Haubold, B., Pfaffelhuber, P., Domazet-Lošo, M., & Wiehe, T. (2009). Estimating mutation distances from unaligned genomes. Journal of Computational Biology, 16(10), 1487-1500. doi:10.1089/cmb.2009.0106.


Cite as: https://hdl.handle.net/11858/00-001M-0000-000F-D625-B
Abstract
Alignment-free distance measures are generally less accurate but more efficient than traditional alignment-based metrics. In the context of genome sequence analysis, the efficiency gain is often so substantial that it outweights the loss in accuracy. However, a further disadvantage of alignment-free distances is that their relationship to evolutionary events such as substitutions is generally unknown.
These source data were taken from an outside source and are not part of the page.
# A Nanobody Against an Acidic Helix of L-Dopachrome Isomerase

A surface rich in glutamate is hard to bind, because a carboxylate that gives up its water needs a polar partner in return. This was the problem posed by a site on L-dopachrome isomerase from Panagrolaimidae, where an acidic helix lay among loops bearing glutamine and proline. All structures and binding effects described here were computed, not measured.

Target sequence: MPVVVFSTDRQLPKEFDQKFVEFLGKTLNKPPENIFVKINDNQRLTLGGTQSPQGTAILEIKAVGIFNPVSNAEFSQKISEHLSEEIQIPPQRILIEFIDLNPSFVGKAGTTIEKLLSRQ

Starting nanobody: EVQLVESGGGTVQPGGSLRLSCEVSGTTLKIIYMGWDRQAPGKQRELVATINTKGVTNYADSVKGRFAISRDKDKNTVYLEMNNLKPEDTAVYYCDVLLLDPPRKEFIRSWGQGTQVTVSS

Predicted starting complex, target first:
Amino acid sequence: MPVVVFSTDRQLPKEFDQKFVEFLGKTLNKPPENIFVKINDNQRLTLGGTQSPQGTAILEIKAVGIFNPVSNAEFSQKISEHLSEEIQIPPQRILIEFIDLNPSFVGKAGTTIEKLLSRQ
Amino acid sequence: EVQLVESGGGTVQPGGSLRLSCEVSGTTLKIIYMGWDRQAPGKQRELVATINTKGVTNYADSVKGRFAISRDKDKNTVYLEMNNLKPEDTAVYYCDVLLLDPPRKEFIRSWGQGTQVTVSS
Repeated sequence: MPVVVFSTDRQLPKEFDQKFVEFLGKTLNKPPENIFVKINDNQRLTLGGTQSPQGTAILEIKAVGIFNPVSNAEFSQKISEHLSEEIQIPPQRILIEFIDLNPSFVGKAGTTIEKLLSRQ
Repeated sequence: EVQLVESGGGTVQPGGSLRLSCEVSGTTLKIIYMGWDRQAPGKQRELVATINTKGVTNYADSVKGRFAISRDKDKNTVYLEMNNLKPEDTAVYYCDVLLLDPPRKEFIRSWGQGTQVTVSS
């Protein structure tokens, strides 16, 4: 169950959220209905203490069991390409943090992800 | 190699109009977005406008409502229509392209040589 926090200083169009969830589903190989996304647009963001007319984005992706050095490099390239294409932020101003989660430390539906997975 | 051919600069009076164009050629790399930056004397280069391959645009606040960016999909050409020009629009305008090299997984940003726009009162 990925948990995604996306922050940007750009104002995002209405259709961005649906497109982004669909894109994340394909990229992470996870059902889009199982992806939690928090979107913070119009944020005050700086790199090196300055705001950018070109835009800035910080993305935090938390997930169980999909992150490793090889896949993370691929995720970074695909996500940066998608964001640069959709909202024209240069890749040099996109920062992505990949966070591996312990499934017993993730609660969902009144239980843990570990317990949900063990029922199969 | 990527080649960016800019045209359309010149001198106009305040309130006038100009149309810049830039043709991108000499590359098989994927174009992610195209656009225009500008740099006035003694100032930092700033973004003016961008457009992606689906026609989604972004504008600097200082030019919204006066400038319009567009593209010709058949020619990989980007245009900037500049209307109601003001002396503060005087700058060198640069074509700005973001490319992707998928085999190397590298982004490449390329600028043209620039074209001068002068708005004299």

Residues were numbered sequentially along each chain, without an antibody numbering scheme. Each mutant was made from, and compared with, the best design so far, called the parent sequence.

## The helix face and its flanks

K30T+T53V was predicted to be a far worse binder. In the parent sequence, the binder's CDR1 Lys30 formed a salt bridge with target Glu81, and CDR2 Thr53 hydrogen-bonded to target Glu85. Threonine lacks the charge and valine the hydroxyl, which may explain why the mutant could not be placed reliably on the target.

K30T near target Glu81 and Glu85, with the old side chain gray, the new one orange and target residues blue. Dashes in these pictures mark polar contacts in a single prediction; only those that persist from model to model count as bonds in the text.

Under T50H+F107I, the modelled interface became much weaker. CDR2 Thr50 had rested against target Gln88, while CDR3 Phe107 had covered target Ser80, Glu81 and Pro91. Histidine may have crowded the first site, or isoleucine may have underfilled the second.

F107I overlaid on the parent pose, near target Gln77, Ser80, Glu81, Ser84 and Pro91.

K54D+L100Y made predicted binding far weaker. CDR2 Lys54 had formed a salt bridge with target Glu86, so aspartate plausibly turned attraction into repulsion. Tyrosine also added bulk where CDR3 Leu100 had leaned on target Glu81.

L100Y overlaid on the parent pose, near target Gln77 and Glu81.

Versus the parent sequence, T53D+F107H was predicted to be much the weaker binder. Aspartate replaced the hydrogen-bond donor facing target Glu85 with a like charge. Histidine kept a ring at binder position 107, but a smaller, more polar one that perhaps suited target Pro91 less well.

We have therefore derived an estimator of the number of substitutions per site between two unaligned DNA sequences, K-r. Simulations show that this estimator works well with "ideal'' data. We compare K-r to two alternative alignment-free distances: a k-tuple distance and a measure of relative entropy based on average common substring length. All three measures are applied to 27 primate mitochondrial genomes, eight whole genomes of Streptococcus agalactiae strains, and 12 whole genomes of Drosophila species. In each case, the cluster diagrams based on K-r are equivalent to or significantly better than those based on the two alternative measures. This is due to the fact that in contrast to the alternative measures K-r is derived from an explicit model of evolution. The computation of K-r is efficiently implemented in the program kr, which can be downloaded freely from the internet.